* **Work to complete**: For this exercise, return only the lines in the records below from the one holding "The first design" through the one holding "HC p.Thr55Ala with", including both, exactly as they appear and without pictures.

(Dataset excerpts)
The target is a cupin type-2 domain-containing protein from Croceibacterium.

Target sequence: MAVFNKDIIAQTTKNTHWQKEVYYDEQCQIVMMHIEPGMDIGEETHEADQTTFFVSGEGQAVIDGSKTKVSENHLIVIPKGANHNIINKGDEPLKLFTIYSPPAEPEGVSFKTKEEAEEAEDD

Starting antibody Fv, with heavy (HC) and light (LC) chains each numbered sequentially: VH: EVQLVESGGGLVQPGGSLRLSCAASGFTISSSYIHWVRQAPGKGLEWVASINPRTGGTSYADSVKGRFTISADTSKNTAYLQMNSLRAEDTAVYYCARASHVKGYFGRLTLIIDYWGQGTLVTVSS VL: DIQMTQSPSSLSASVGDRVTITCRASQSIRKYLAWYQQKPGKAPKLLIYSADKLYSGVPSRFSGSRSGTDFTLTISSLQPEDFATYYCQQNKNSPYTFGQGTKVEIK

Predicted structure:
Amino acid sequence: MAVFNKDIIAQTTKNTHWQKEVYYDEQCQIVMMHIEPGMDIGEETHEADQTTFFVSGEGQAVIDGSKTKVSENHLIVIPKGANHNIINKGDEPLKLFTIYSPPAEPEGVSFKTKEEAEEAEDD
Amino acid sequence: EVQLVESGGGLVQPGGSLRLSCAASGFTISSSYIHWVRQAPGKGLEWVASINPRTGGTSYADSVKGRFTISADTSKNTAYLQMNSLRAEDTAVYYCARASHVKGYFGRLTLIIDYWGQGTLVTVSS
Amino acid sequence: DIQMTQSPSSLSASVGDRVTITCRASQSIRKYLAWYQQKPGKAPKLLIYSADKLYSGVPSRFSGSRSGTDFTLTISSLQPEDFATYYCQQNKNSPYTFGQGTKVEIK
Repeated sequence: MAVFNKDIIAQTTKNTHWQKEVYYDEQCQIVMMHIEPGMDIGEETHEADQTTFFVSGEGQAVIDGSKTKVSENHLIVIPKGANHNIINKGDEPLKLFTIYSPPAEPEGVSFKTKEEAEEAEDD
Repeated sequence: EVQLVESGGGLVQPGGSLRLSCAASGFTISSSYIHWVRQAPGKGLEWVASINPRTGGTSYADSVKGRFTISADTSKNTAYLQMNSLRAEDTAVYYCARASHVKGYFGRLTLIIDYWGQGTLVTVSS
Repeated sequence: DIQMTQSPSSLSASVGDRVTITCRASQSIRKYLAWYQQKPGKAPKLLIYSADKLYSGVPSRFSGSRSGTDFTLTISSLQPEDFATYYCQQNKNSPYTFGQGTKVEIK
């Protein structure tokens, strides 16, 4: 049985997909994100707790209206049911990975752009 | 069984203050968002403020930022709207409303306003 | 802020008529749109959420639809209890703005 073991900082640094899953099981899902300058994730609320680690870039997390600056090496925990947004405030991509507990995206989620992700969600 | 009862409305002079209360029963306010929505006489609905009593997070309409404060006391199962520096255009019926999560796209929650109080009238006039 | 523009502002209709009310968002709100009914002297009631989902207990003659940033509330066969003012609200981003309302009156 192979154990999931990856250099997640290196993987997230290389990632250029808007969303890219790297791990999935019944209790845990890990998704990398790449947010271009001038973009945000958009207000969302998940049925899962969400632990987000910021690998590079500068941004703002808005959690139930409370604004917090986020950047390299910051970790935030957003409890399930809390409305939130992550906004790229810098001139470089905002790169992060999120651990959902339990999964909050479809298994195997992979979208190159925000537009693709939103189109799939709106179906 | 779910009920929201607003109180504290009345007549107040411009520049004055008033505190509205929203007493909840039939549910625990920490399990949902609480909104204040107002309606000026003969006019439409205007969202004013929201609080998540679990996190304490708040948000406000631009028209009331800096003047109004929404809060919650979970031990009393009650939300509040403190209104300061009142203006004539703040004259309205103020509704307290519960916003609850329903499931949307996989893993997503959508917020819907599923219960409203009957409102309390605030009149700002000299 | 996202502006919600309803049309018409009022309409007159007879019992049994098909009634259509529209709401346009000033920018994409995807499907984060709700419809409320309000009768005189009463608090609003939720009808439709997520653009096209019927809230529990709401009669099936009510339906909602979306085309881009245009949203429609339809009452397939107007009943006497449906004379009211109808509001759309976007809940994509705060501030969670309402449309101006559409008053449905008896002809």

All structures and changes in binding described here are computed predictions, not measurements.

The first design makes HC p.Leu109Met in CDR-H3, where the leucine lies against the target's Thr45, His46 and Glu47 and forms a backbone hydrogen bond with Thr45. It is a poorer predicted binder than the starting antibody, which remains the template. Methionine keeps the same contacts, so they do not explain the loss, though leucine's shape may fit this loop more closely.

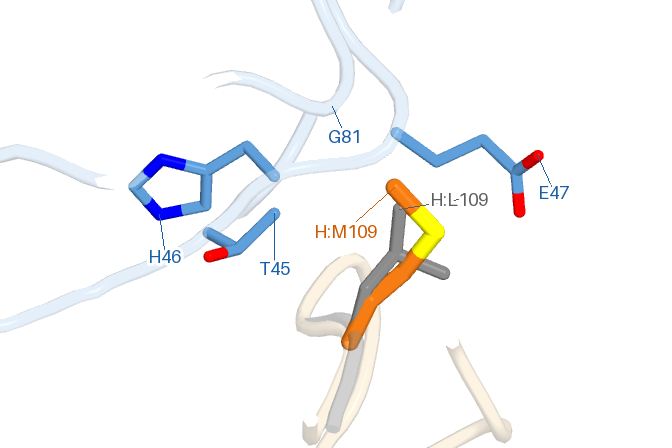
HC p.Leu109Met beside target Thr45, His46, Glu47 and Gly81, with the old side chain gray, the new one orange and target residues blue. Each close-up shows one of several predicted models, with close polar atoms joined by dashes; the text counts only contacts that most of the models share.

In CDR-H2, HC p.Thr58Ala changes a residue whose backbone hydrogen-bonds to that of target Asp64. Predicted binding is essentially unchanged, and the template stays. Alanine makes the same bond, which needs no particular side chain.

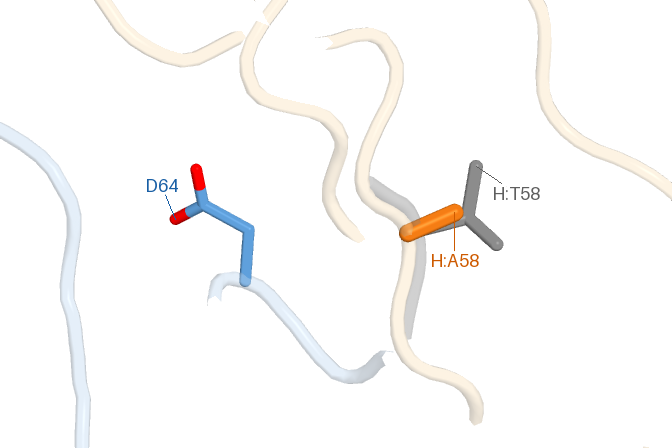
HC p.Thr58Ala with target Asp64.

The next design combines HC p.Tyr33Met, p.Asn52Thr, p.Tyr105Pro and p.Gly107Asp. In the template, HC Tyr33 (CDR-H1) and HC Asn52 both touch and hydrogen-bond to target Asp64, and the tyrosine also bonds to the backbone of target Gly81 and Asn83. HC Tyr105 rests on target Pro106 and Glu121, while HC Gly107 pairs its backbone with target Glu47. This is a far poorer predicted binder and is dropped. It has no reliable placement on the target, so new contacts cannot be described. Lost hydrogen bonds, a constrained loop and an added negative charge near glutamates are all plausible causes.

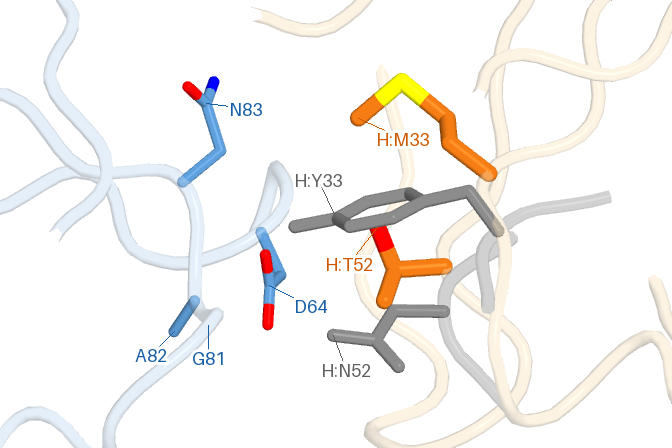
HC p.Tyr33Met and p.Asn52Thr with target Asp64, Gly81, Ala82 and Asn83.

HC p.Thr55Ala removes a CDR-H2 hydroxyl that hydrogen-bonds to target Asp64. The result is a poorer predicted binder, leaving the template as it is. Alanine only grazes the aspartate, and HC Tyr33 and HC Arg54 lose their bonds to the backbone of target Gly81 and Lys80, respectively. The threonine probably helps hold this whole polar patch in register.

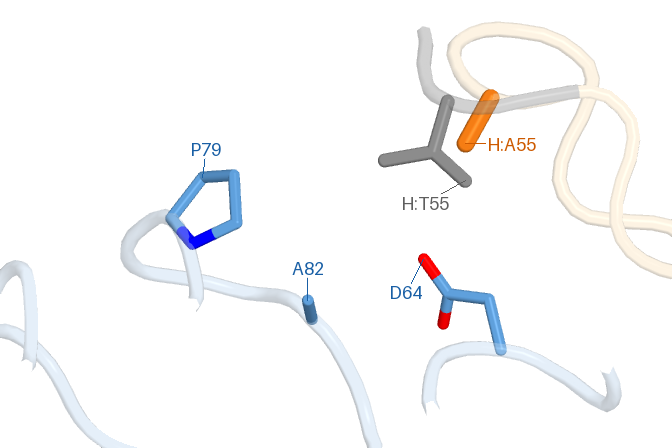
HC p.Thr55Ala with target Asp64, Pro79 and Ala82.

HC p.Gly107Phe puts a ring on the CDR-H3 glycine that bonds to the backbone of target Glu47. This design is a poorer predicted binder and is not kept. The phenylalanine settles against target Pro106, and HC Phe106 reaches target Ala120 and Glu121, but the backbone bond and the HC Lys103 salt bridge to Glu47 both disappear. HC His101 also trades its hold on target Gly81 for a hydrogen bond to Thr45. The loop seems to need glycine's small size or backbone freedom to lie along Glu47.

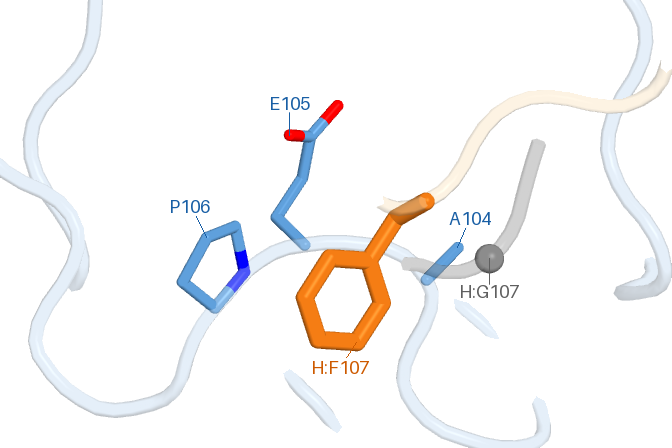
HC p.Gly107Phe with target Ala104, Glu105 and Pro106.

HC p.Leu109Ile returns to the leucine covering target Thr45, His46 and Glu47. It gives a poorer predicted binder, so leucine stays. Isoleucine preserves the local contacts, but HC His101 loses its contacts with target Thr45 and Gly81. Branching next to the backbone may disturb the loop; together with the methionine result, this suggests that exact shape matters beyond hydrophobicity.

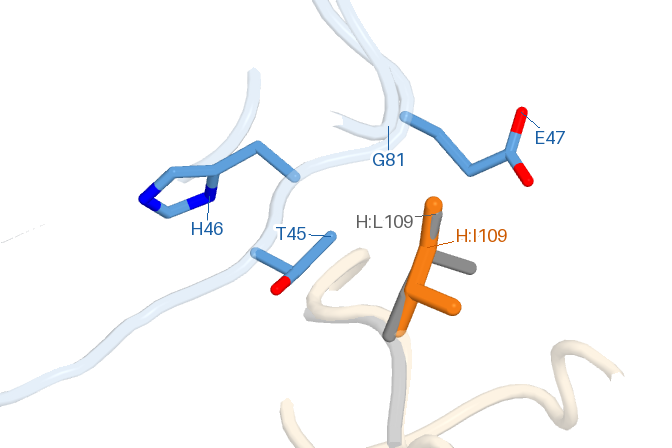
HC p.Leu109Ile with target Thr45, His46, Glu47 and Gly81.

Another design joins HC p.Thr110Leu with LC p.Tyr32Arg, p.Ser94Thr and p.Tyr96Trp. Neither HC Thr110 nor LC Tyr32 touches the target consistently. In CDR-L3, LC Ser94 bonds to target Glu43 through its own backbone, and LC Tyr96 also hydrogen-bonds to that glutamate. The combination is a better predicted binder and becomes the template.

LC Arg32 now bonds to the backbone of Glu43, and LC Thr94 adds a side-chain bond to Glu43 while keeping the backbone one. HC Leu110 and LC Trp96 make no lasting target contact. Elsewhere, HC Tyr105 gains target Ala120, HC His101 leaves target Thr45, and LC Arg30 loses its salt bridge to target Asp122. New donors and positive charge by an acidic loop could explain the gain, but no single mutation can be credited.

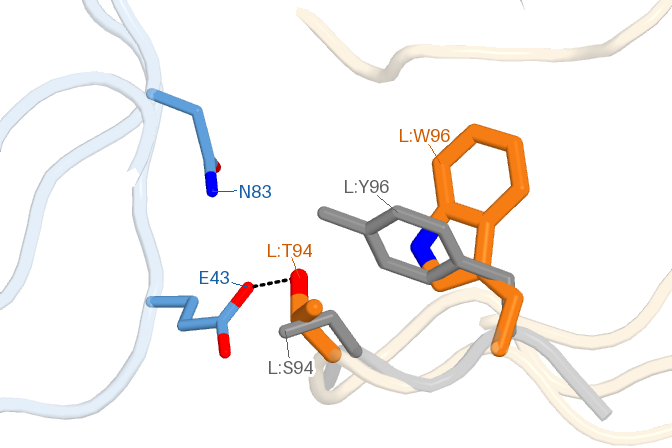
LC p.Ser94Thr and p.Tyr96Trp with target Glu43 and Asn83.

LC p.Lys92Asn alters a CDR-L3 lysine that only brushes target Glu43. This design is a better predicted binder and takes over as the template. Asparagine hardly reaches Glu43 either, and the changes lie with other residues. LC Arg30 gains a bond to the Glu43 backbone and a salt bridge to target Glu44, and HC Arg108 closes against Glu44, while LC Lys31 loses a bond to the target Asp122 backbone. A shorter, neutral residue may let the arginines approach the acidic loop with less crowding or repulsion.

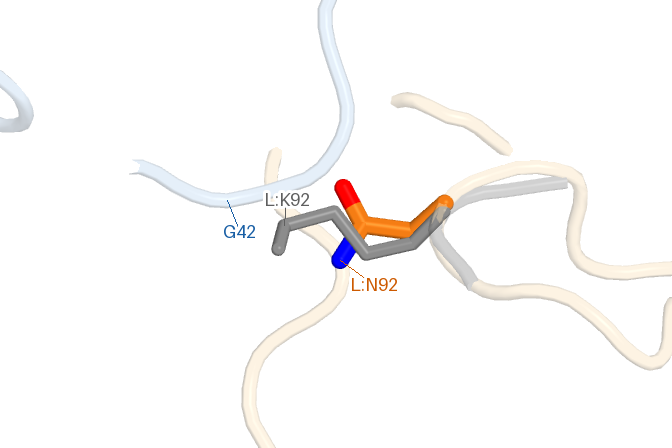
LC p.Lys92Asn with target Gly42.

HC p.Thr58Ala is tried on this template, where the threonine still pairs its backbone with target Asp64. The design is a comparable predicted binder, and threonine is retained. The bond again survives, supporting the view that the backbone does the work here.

* **Result of the task**:
The first design makes HC p.Leu109Met in CDR-H3, where the leucine lies against the target's Thr45, His46 and Glu47 and forms a backbone hydrogen bond with Thr45. It is a poorer predicted binder than the starting antibody, which remains the template. Methionine keeps the same contacts, so they do not explain the loss, though leucine's shape may fit this loop more closely.

HC p.Leu109Met beside target Thr45, His46, Glu47 and Gly81, with the old side chain gray, the new one orange and target residues blue. Each close-up shows one of several predicted models, with close polar atoms joined by dashes; the text counts only contacts that most of the models share.

In CDR-H2, HC p.Thr58Ala changes a residue whose backbone hydrogen-bonds to that of target Asp64. Predicted binding is essentially unchanged, and the template stays. Alanine makes the same bond, which needs no particular side chain.

HC p.Thr58Ala with target Asp64.

The next design combines HC p.Tyr33Met, p.Asn52Thr, p.Tyr105Pro and p.Gly107Asp. In the template, HC Tyr33 (CDR-H1) and HC Asn52 both touch and hydrogen-bond to target Asp64, and the tyrosine also bonds to the backbone of target Gly81 and Asn83. HC Tyr105 rests on target Pro106 and Glu121, while HC Gly107 pairs its backbone with target Glu47. This is a far poorer predicted binder and is dropped. It has no reliable placement on the target, so new contacts cannot be described. Lost hydrogen bonds, a constrained loop and an added negative charge near glutamates are all plausible causes.

HC p.Tyr33Met and p.Asn52Thr with target Asp64, Gly81, Ala82 and Asn83.

HC p.Thr55Ala removes a CDR-H2 hydroxyl that hydrogen-bonds to target Asp64. The result is a poorer predicted binder, leaving the template as it is. Alanine only grazes the aspartate, and HC Tyr33 and HC Arg54 lose their bonds to the backbone of target Gly81 and Lys80, respectively. The threonine probably helps hold this whole polar patch in register.

HC p.Thr55Ala with target Asp64, Pro79 and Ala82.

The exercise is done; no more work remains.